The idea for her talk sprung from a desire to think more deeply about the economy and politics of tourism, Hoang said, and how to travel ethically. She was also inspired by the Week Seven theme, “The Arts and Global Understanding.”
Originally, Hoang thought she would talk about tourism more globally. She recently finished living in South Africa for 11 weeks. While she was there, she also toured African cities.
Even in those 11 weeks, she found there was a difference between being an American living abroad and an American touring abroad.
She also wanted to look at tourism even before an American sets foot abroad, but is in the process of choosing a vacation destination. For example, she wanted to look at the ethics, from an American perspective, of going to Paris versus Cairo.
A recent trip to the “heartland” of America — Ohio — changed the course of her discussion, Hoang said.
Hoang is an avid traveler, and has been to many places across the United States.

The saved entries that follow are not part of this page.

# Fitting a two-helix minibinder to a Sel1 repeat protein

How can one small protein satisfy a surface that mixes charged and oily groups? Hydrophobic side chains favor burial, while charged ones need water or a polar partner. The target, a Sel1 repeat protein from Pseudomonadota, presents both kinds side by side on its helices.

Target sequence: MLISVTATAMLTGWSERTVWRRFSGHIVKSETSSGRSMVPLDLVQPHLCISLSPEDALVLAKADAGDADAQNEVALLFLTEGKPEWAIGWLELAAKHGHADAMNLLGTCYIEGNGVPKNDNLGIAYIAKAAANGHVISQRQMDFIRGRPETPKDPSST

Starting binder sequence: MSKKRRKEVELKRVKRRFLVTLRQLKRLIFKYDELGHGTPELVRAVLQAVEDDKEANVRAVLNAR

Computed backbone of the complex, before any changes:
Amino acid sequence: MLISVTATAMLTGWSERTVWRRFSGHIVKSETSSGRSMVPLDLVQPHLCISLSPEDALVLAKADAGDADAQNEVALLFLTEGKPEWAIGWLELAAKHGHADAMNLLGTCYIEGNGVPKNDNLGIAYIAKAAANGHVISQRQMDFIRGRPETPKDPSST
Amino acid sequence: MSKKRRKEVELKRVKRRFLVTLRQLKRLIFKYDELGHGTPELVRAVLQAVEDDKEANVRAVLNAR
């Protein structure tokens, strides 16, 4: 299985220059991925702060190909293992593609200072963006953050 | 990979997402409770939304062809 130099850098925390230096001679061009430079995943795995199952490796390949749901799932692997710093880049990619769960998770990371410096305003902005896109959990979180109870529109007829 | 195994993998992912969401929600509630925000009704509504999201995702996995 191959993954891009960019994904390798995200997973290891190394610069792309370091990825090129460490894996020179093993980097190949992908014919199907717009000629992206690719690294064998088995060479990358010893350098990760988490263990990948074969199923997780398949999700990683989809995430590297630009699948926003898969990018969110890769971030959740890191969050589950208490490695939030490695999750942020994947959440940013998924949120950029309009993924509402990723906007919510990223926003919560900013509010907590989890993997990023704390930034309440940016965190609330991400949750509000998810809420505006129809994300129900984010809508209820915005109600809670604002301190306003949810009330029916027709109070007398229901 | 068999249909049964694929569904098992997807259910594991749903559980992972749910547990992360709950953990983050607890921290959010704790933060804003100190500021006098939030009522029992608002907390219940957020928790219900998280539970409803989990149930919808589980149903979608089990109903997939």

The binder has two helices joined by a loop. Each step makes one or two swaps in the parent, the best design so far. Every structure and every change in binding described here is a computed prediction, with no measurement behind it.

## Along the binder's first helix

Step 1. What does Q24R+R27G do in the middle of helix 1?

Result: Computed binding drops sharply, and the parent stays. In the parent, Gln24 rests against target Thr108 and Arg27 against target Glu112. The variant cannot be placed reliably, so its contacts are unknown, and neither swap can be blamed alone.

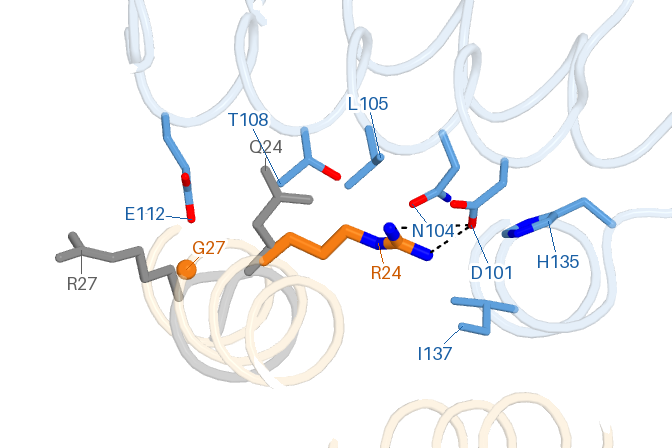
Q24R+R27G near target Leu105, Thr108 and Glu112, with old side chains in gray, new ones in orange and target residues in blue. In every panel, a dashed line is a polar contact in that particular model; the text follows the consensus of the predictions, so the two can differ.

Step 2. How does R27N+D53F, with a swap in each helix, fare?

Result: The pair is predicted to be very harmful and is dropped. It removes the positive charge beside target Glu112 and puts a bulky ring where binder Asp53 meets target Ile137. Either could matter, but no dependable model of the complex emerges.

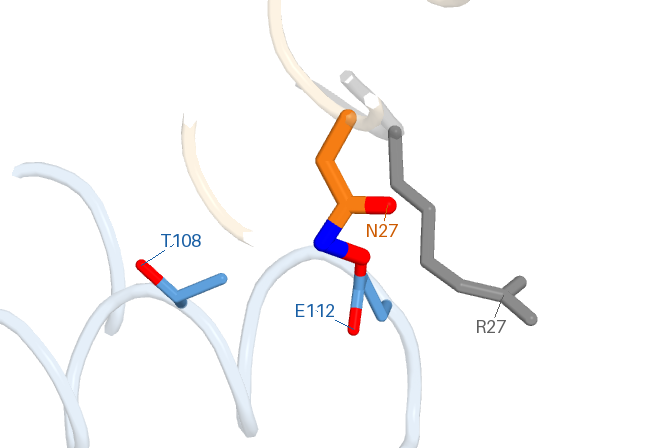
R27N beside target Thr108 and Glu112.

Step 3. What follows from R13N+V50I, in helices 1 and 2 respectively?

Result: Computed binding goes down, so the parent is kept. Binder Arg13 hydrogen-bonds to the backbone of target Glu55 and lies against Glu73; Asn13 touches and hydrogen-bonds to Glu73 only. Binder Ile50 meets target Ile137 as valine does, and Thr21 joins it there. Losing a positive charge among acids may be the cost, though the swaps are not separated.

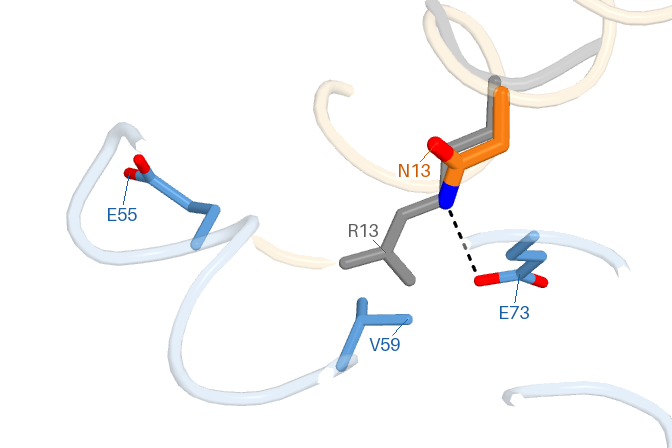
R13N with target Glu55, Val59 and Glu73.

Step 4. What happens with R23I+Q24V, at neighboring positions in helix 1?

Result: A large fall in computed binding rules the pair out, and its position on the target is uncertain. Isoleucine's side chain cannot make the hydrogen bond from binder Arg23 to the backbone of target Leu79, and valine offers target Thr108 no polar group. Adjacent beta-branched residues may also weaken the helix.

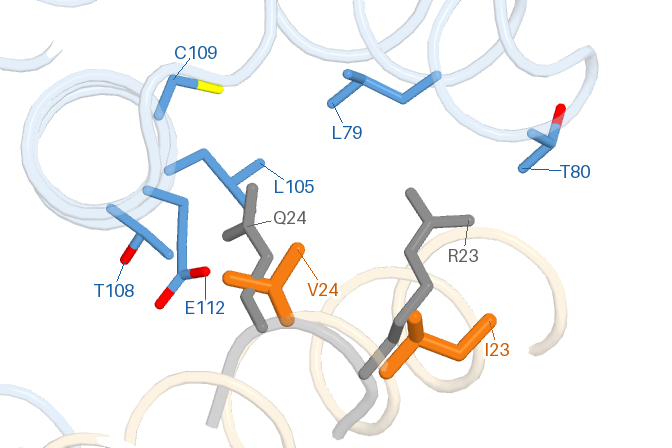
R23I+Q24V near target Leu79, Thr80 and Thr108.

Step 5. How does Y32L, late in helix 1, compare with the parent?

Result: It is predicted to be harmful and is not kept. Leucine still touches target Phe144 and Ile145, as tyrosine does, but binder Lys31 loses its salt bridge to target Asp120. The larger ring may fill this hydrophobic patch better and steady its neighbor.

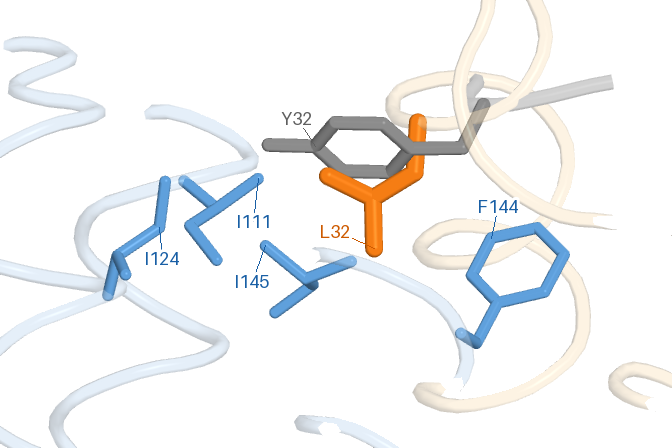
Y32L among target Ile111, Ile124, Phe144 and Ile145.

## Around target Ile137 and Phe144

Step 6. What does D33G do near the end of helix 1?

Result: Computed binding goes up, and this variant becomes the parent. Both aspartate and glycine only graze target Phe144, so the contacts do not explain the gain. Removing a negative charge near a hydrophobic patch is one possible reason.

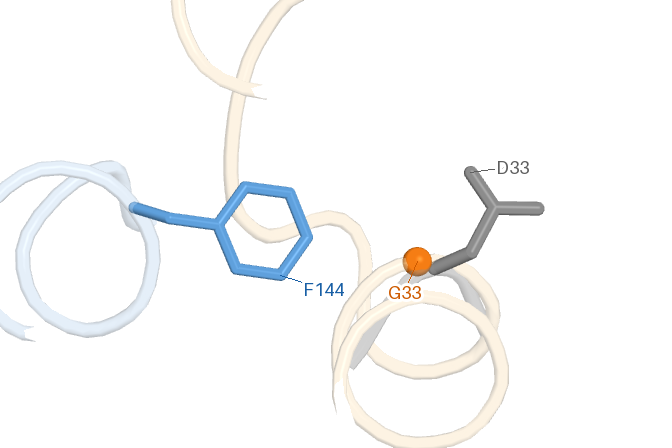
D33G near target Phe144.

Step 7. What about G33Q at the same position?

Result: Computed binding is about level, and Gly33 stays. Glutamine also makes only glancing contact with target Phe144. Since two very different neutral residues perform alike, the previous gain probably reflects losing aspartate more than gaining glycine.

After her talk in Chautauqua, she will leave for South America for six weeks.
Yet what she experienced “a great deal of” during her stay in Ohio surprised and affected her.
She experienced racism.
“I actually felt like Ohio was somehow a more hostile territory for me, as an American, as a person of color, than going to other countries,” she said. “And that was a really sad realization and a sad moment.”
Now, her talk will grapple with a new question: What does “American tourist as an identity” even mean in the United States?